ASSIGNED TASK
Beginning with the line that holds "How does the" in the data below, give again every line through the one that holds "What comes of p.Gly47Ser/p.Leu73Val?", exactly as written.

INPUT FOR THIS TASK
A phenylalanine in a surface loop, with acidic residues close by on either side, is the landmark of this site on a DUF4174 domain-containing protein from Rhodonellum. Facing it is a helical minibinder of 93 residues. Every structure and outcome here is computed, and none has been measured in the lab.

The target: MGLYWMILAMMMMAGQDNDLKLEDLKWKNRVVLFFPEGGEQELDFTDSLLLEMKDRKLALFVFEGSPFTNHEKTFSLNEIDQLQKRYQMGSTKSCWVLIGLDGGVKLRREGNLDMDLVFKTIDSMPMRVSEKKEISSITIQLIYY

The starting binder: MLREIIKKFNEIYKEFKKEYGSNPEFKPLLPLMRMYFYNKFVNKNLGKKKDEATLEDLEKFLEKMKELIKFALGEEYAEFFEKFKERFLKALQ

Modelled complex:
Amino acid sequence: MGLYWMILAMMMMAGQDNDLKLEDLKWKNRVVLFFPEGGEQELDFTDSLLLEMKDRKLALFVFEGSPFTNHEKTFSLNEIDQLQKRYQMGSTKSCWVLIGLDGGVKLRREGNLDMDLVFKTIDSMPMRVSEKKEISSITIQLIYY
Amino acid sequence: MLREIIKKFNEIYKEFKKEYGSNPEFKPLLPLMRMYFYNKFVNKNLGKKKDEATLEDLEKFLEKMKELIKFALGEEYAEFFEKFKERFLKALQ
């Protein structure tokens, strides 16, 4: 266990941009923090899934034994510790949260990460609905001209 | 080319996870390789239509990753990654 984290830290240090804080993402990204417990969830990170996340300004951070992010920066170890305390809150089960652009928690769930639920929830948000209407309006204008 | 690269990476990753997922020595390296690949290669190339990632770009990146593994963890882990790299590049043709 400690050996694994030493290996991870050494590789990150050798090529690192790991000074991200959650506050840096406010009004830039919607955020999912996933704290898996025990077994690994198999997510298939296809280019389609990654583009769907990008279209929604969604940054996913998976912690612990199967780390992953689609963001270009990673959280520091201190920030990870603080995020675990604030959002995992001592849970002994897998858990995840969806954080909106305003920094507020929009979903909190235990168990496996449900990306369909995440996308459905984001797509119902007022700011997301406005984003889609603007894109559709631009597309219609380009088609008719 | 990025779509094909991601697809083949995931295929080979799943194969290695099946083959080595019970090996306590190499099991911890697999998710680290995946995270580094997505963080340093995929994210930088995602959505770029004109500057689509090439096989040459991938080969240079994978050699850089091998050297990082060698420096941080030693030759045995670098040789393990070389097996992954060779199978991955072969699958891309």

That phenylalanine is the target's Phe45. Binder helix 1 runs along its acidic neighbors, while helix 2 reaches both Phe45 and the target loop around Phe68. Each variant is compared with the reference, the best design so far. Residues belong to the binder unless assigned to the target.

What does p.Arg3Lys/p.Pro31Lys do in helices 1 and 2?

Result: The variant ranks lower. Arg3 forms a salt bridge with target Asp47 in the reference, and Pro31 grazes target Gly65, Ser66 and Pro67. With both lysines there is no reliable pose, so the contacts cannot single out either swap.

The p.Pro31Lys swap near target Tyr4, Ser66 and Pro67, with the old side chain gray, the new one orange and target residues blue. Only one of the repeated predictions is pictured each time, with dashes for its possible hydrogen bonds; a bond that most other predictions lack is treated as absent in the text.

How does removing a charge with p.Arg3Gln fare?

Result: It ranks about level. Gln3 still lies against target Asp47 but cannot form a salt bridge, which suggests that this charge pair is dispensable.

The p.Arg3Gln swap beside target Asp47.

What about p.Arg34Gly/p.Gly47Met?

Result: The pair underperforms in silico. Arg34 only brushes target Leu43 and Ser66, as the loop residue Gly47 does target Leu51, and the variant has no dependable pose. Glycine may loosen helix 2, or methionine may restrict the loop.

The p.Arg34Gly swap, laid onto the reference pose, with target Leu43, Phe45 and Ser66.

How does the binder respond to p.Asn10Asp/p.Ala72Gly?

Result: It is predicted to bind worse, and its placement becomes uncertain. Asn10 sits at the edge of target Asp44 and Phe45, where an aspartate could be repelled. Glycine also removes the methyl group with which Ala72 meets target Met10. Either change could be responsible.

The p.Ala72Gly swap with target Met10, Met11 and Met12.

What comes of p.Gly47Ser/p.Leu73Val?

--

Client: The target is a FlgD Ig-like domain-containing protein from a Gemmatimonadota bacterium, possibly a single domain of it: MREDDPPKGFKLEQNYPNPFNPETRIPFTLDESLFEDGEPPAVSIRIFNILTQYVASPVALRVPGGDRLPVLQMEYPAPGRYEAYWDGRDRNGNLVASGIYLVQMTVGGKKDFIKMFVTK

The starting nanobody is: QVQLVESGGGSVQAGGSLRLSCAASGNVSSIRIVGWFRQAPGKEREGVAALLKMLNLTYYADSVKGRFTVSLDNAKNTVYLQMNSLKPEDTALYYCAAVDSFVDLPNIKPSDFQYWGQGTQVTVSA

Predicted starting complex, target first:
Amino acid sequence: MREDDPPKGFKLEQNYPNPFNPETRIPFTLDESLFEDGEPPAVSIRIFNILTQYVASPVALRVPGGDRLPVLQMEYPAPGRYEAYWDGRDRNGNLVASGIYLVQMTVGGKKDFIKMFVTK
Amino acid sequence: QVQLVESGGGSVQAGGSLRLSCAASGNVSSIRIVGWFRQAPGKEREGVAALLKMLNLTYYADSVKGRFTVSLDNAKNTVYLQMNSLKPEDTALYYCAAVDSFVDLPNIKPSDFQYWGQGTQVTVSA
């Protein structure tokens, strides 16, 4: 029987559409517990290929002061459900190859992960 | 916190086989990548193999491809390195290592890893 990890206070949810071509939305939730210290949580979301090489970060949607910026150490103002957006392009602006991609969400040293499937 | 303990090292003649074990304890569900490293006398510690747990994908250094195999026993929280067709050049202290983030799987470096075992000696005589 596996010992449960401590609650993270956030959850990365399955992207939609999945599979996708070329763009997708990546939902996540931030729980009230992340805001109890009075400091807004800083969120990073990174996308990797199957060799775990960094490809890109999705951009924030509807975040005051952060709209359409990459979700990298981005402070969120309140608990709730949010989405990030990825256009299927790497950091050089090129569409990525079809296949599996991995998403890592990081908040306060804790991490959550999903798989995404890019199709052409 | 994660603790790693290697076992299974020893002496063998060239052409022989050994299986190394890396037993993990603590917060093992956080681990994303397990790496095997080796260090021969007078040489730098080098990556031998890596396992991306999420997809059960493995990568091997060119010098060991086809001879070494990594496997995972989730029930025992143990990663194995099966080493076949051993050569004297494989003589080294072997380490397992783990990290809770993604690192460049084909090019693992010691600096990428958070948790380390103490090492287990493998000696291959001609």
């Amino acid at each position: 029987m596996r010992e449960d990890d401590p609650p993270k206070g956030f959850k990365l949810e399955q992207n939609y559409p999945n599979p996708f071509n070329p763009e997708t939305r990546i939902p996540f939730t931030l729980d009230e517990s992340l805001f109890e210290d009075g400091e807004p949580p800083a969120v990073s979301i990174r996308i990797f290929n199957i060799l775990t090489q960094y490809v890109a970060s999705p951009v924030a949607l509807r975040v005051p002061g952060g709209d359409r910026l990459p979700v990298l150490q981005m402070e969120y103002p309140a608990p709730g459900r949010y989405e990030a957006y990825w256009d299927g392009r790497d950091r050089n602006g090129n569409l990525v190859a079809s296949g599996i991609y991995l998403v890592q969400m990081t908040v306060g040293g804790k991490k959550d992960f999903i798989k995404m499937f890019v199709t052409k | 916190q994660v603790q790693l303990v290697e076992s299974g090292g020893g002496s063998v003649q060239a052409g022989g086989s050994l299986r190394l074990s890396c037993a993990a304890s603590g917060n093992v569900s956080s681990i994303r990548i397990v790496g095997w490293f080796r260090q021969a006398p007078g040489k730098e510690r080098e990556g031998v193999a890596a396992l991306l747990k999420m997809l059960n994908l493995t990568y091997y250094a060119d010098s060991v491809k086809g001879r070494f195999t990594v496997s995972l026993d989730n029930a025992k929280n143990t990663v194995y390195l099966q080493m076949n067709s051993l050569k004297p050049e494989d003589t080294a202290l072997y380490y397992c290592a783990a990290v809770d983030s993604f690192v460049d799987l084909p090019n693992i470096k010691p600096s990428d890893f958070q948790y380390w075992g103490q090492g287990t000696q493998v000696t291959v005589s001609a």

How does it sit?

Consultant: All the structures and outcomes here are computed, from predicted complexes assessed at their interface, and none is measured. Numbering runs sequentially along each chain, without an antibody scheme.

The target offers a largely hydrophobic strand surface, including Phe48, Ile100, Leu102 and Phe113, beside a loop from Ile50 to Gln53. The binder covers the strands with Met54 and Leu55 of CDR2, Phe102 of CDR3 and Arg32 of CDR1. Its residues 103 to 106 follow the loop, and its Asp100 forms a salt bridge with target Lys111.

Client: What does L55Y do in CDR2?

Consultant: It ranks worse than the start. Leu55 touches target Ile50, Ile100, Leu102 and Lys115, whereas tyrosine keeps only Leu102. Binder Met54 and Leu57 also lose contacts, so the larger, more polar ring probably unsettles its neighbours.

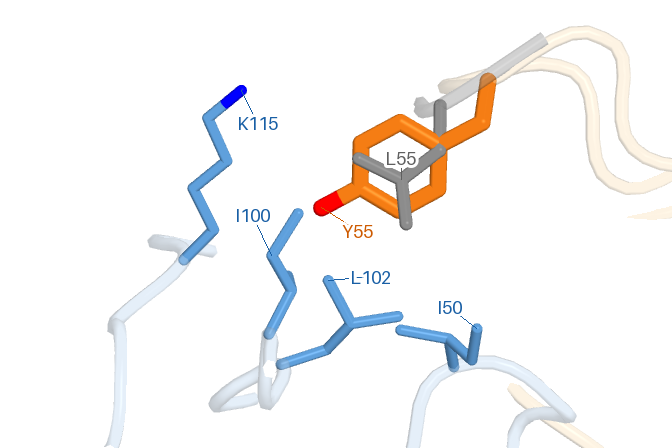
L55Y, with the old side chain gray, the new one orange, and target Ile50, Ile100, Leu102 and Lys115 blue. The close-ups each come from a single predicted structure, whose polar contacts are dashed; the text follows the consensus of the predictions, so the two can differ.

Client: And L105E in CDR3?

WRITTEN RESPONSE
How does the binder respond to p.Asn10Asp/p.Ala72Gly?

Result: It is predicted to bind worse, and its placement becomes uncertain. Asn10 sits at the edge of target Asp44 and Phe45, where an aspartate could be repelled. Glycine also removes the methyl group with which Ala72 meets target Met10. Either change could be responsible.

The p.Ala72Gly swap with target Met10, Met11 and Met12.

What comes of p.Gly47Ser/p.Leu73Val?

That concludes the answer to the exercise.